I was facilitating a workshop on the three keys to communication success. We were talking about the need to consider the style and preference of the audience in shaping our communication approach when a participant spoke up.
“I hate when people do this. When my manager comes to talk to me and starts beating around the bush and giving me positive comments, I always get real skeptical and feel like there must be something bad or something more coming. I just want to tell him, “just come out with it! Give it to me straight!”.”
A few others chimed in with agreement.
He was feeling like he was being ‘techniqued’. Like it was disingenuous.
Like he was being ‘gamed’.
We don’t want to seem fake
I get it.
When someone tries to do something that seems out of character, it can feel like they’re faking it.
We can all smell fake from a mile away.
And this concerned him because he didn’t like being on the receiving end, and he didn’t feel like trying the approach that I was teaching because he feared that he would have the same effect on others – that he was fake.

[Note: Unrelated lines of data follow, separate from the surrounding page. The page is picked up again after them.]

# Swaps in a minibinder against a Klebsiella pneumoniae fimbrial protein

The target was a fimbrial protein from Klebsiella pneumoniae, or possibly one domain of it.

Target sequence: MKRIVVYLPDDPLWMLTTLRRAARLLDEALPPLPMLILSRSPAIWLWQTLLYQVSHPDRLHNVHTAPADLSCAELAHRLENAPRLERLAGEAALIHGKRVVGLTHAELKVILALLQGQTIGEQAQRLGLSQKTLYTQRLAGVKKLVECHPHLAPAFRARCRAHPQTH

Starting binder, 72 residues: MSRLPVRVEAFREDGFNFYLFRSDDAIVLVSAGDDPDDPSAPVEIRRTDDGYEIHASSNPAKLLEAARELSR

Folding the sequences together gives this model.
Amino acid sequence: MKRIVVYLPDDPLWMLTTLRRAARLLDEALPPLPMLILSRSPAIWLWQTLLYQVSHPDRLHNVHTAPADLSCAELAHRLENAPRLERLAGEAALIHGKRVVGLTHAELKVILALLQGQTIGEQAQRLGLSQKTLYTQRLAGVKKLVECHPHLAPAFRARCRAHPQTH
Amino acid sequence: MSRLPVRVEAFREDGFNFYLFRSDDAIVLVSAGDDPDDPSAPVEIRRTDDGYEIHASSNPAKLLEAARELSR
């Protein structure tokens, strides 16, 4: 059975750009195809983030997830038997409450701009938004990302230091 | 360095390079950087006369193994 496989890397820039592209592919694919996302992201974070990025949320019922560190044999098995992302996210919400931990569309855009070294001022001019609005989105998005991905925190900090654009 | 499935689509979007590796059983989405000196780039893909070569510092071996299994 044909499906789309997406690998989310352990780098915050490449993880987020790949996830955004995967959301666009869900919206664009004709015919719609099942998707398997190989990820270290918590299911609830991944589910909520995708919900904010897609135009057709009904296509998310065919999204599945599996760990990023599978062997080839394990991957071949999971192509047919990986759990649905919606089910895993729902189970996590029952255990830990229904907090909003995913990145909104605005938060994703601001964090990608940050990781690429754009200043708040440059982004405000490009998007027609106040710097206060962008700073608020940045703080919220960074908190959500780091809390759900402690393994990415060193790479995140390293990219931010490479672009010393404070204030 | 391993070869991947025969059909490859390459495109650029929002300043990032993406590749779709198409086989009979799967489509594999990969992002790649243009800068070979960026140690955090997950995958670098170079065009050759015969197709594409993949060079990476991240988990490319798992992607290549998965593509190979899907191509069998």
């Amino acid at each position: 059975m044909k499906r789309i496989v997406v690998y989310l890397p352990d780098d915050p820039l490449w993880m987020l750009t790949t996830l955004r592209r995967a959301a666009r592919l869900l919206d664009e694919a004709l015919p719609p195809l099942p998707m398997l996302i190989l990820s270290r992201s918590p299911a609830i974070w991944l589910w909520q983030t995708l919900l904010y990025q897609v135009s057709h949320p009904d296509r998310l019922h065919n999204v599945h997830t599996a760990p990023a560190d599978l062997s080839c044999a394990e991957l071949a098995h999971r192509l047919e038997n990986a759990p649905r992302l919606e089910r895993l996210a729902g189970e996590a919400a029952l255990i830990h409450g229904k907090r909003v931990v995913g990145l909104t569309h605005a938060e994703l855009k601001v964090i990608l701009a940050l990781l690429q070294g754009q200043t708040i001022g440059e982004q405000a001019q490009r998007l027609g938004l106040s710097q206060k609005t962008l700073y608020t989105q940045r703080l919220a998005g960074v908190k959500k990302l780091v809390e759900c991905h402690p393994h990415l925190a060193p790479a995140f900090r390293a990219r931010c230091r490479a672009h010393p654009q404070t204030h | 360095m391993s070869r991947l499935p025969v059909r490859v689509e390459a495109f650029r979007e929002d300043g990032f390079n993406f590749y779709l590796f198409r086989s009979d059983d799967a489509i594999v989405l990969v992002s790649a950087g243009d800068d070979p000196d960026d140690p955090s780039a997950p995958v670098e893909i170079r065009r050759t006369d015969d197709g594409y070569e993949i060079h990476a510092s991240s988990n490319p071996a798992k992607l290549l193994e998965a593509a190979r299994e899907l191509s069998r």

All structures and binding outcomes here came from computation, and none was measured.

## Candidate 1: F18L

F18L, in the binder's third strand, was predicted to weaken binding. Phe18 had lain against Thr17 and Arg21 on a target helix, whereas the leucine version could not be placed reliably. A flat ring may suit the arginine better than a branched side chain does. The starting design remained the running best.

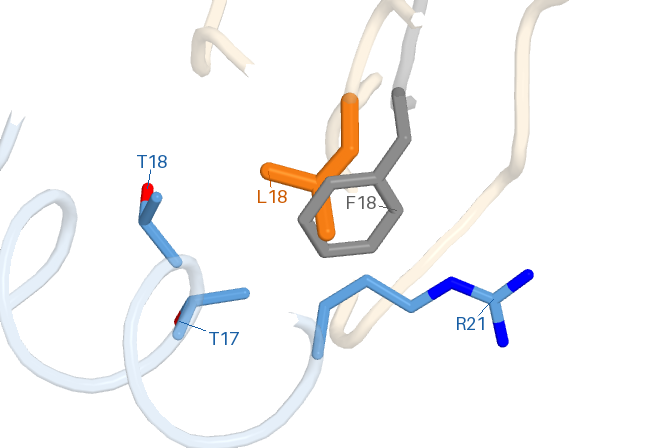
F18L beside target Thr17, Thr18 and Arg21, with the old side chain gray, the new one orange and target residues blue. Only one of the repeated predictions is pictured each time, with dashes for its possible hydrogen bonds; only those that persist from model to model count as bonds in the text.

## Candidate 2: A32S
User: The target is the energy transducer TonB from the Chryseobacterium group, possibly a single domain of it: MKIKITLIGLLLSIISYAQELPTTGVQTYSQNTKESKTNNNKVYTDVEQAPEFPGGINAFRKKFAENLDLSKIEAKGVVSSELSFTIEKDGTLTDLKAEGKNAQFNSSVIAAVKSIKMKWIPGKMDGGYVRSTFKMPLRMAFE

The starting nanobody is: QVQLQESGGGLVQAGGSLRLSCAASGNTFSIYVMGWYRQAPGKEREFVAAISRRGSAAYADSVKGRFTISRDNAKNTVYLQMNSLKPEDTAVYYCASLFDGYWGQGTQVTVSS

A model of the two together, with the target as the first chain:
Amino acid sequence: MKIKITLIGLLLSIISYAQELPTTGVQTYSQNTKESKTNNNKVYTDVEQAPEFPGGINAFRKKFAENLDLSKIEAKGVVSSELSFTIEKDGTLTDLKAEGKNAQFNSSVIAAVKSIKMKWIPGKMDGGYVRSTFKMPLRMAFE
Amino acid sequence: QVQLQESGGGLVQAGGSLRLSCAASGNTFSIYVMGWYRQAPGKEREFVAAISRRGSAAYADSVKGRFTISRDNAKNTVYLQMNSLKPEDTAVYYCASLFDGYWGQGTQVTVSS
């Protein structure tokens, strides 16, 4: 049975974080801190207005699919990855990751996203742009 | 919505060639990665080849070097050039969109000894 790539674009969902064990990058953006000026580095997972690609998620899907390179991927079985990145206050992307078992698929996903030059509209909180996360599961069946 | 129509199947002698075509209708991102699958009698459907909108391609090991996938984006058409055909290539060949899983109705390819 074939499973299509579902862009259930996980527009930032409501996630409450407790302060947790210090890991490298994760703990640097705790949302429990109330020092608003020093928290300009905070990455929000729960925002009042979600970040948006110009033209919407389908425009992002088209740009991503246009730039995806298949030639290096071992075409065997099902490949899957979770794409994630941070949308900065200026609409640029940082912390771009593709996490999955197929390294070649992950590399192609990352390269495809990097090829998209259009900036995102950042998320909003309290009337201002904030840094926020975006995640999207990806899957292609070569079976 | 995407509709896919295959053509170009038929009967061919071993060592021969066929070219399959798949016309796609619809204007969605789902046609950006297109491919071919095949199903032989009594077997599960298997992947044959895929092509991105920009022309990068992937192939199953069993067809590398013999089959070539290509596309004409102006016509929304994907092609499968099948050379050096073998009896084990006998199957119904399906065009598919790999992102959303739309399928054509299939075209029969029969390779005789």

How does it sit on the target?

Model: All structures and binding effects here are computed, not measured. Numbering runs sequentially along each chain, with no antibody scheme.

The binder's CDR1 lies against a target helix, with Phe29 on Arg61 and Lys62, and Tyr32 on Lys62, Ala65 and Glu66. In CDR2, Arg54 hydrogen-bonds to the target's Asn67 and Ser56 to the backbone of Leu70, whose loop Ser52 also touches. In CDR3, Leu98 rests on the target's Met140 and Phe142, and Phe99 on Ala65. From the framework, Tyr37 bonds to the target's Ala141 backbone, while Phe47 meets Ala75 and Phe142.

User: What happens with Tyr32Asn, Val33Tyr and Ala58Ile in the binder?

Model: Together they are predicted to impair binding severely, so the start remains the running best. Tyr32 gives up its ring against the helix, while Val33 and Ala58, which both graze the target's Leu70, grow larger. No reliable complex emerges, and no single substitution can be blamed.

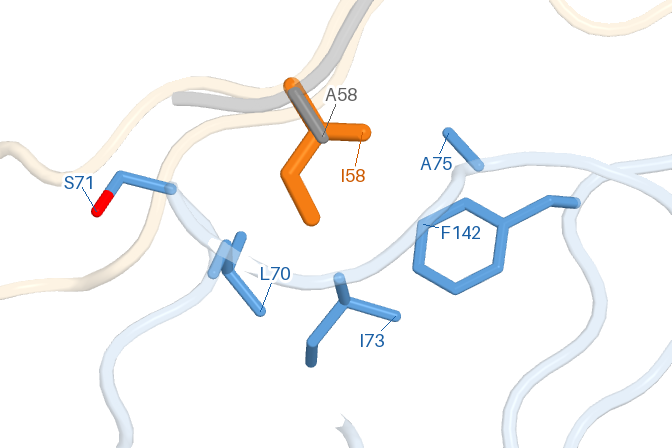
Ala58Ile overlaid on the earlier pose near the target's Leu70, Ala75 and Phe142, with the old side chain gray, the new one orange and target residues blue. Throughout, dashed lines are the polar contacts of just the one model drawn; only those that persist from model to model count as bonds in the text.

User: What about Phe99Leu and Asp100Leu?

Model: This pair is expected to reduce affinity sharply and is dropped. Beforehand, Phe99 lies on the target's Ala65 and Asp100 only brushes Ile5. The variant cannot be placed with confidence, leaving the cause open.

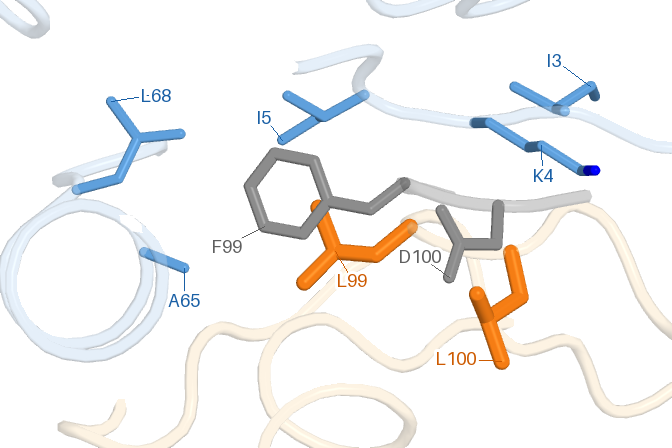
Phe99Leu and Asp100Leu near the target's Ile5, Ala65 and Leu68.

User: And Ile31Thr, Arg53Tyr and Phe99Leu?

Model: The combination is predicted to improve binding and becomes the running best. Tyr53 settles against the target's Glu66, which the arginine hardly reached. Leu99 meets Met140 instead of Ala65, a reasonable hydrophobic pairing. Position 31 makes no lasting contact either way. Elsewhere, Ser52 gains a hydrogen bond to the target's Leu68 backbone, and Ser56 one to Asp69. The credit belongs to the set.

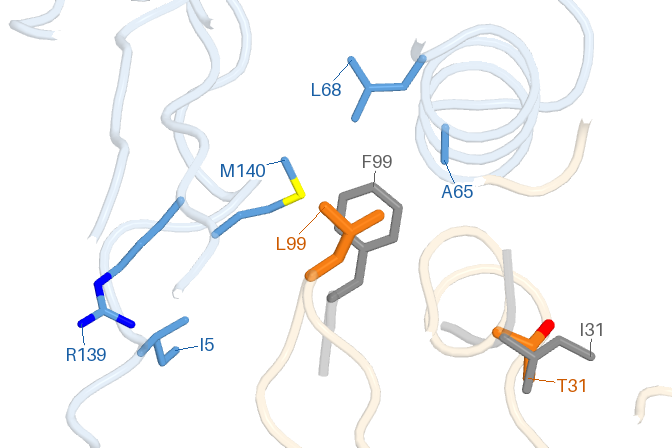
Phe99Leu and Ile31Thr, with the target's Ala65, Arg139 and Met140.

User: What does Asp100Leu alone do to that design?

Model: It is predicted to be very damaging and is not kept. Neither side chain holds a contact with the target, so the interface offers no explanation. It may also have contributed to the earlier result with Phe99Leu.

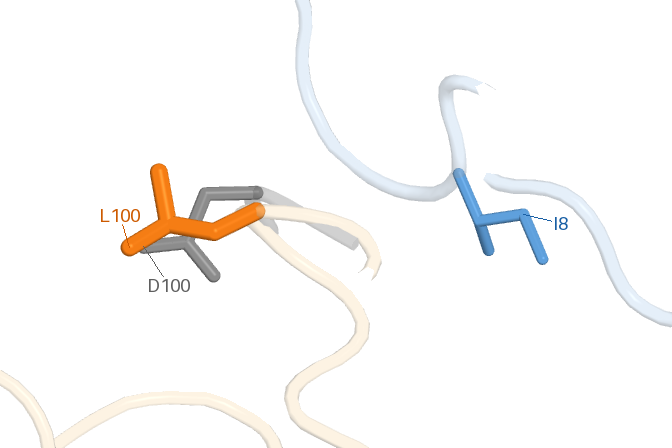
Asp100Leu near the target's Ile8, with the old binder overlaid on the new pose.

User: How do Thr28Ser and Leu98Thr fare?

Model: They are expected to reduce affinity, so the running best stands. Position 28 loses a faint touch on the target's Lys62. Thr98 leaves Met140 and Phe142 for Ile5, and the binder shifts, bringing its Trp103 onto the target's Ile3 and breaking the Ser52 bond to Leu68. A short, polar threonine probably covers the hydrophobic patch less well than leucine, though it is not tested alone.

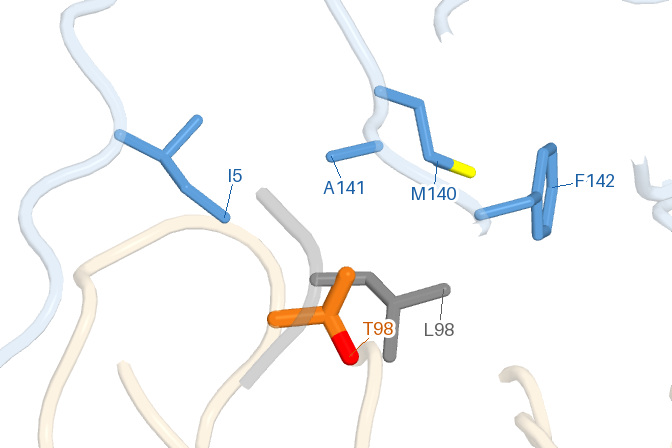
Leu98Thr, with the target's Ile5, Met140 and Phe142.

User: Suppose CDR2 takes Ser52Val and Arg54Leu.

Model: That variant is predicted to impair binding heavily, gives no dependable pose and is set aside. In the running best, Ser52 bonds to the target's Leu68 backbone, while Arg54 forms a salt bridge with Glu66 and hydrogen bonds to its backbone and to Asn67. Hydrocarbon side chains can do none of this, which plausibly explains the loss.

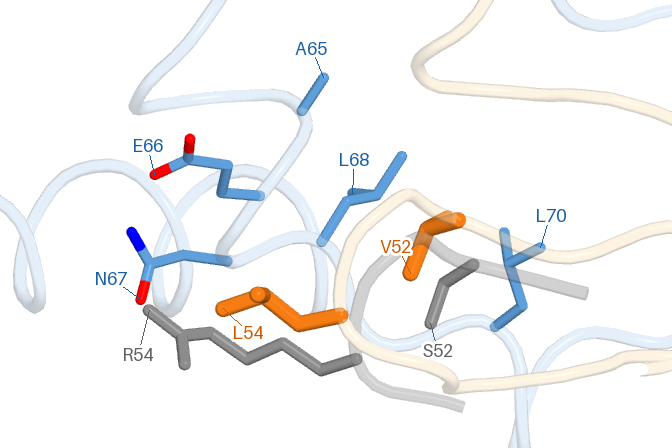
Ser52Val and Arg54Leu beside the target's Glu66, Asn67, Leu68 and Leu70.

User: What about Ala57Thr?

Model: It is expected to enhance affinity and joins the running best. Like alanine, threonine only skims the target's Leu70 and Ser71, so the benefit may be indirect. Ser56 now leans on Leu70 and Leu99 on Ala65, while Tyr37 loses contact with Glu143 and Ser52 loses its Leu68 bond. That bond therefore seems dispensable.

Here’s the thing: I think there’s a thin line between ‘faking it till you make it’ because you’re trying on new communication behavior that is not yet your habit and ‘being fake’ by using a behavior you’re ‘supposed’ to use that you don’t really feel like using and don’t believe in.
The big difference is your intention.
If you intend to take on a new behavior that you believe will be more effective, people may sense your initial awkwardness with it but I believe they’ll also sense your sincerity.
If you intend to ‘look’ like you’re doing the right thing because you’re only thinking about appearances and not the actual reason behind the behavior, your insincerity will come across.
If you’re feigning interest, empathy, or concern in order to appear to care, you’re gaming people. That’s not cool.
But if you’re truly interested in their needs and trying your best to adapt to them, you’re being genuine. Even if your execution is still not smooth.
Be authentic and keep practicing.
But always check yourself: what’s your intention?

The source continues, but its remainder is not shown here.